→ **What is required**:
Go through the entries below and pick out every line with "ranks".
··· Data extract ···
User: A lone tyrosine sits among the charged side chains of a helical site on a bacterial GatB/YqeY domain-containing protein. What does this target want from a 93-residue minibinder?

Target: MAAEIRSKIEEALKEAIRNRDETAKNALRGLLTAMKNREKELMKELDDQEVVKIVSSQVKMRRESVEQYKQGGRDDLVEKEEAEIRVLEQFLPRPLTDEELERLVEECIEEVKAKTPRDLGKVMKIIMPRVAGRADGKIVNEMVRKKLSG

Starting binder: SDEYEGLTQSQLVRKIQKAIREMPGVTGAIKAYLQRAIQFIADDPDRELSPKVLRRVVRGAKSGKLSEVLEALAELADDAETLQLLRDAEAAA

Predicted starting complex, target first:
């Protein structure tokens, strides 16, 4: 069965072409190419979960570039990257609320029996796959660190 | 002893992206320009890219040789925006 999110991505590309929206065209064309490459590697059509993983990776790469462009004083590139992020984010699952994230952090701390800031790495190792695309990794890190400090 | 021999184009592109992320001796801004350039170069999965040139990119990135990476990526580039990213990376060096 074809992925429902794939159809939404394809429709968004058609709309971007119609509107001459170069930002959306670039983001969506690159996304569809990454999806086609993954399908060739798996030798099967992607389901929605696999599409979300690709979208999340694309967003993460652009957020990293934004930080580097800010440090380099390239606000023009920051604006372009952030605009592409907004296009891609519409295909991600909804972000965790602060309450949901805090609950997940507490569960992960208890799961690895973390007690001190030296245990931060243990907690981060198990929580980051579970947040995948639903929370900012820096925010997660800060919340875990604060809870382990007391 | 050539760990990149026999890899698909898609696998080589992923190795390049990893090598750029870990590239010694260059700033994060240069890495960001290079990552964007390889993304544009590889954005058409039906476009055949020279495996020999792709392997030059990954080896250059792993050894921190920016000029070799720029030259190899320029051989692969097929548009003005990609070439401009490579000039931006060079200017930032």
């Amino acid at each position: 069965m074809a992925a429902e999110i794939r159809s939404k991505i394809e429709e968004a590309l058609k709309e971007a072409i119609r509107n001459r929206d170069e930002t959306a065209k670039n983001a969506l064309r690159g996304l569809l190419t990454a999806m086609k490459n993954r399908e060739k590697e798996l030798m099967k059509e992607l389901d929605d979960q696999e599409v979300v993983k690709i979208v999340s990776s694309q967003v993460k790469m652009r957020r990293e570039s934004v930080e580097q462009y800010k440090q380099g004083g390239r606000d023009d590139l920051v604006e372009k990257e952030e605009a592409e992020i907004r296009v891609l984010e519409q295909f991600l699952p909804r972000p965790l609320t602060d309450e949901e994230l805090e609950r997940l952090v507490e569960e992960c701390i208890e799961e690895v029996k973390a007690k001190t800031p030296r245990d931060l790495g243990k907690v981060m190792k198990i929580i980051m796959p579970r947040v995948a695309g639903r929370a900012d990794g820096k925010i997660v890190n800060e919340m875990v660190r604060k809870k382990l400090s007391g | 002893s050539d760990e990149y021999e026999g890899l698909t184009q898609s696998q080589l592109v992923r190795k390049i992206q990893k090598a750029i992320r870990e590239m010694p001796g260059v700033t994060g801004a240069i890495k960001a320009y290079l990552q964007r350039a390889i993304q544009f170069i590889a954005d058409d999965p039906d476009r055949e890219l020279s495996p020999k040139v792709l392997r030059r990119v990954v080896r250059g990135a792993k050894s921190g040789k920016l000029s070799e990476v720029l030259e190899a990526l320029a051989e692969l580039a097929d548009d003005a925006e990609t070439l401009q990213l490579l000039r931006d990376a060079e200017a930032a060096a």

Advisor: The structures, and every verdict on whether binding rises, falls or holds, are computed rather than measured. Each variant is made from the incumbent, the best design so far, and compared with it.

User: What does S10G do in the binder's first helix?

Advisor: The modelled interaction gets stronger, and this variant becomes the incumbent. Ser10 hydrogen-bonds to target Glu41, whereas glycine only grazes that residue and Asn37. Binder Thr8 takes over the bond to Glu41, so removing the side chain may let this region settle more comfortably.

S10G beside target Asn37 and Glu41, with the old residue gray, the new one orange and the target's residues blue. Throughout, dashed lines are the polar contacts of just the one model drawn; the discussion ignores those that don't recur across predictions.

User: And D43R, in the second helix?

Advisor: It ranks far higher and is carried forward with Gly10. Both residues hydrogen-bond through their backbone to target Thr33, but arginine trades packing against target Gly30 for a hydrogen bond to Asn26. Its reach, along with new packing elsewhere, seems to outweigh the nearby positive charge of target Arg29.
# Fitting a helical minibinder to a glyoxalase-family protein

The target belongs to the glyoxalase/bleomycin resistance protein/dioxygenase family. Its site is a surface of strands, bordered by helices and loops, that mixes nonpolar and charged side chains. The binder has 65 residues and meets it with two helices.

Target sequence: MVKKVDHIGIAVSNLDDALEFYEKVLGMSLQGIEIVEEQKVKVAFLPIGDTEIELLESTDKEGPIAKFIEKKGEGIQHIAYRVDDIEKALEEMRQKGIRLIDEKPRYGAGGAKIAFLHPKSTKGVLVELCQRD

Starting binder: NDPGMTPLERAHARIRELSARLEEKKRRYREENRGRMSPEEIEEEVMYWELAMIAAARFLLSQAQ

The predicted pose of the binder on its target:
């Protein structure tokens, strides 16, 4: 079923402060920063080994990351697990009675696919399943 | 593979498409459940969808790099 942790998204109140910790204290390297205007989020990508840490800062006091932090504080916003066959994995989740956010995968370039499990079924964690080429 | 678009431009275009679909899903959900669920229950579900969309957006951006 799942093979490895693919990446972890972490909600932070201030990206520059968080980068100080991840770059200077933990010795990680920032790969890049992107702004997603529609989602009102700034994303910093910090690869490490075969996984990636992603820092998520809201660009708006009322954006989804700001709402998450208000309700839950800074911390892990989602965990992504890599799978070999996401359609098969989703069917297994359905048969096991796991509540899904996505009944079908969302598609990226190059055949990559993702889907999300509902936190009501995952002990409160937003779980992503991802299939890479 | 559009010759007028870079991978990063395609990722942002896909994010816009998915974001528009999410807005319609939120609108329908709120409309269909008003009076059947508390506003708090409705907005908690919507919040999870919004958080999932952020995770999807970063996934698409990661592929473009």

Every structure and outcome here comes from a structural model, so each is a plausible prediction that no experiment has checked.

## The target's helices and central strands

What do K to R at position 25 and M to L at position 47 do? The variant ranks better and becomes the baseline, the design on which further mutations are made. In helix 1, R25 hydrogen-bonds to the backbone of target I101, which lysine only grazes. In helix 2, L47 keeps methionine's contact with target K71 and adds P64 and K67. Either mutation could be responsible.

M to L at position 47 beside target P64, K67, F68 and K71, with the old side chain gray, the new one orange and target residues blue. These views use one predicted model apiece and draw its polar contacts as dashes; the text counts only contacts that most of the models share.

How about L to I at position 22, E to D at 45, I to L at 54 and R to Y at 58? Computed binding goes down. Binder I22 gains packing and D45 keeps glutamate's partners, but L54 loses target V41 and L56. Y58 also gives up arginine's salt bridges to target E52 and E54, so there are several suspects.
···
→ **Solution**:
Advisor: It ranks far higher and is carried forward with Gly10. Both residues hydrogen-bond through their backbone to target Thr33, but arginine trades packing against target Gly30 for a hydrogen bond to Asn26. Its reach, along with new packing elsewhere, seems to outweigh the nearby positive charge of target Arg29.
What do K to R at position 25 and M to L at position 47 do? The variant ranks better and becomes the baseline, the design on which further mutations are made. In helix 1, R25 hydrogen-bonds to the backbone of target I101, which lysine only grazes. In helix 2, L47 keeps methionine's contact with target K71 and adds P64 and K67. Either mutation could be responsible.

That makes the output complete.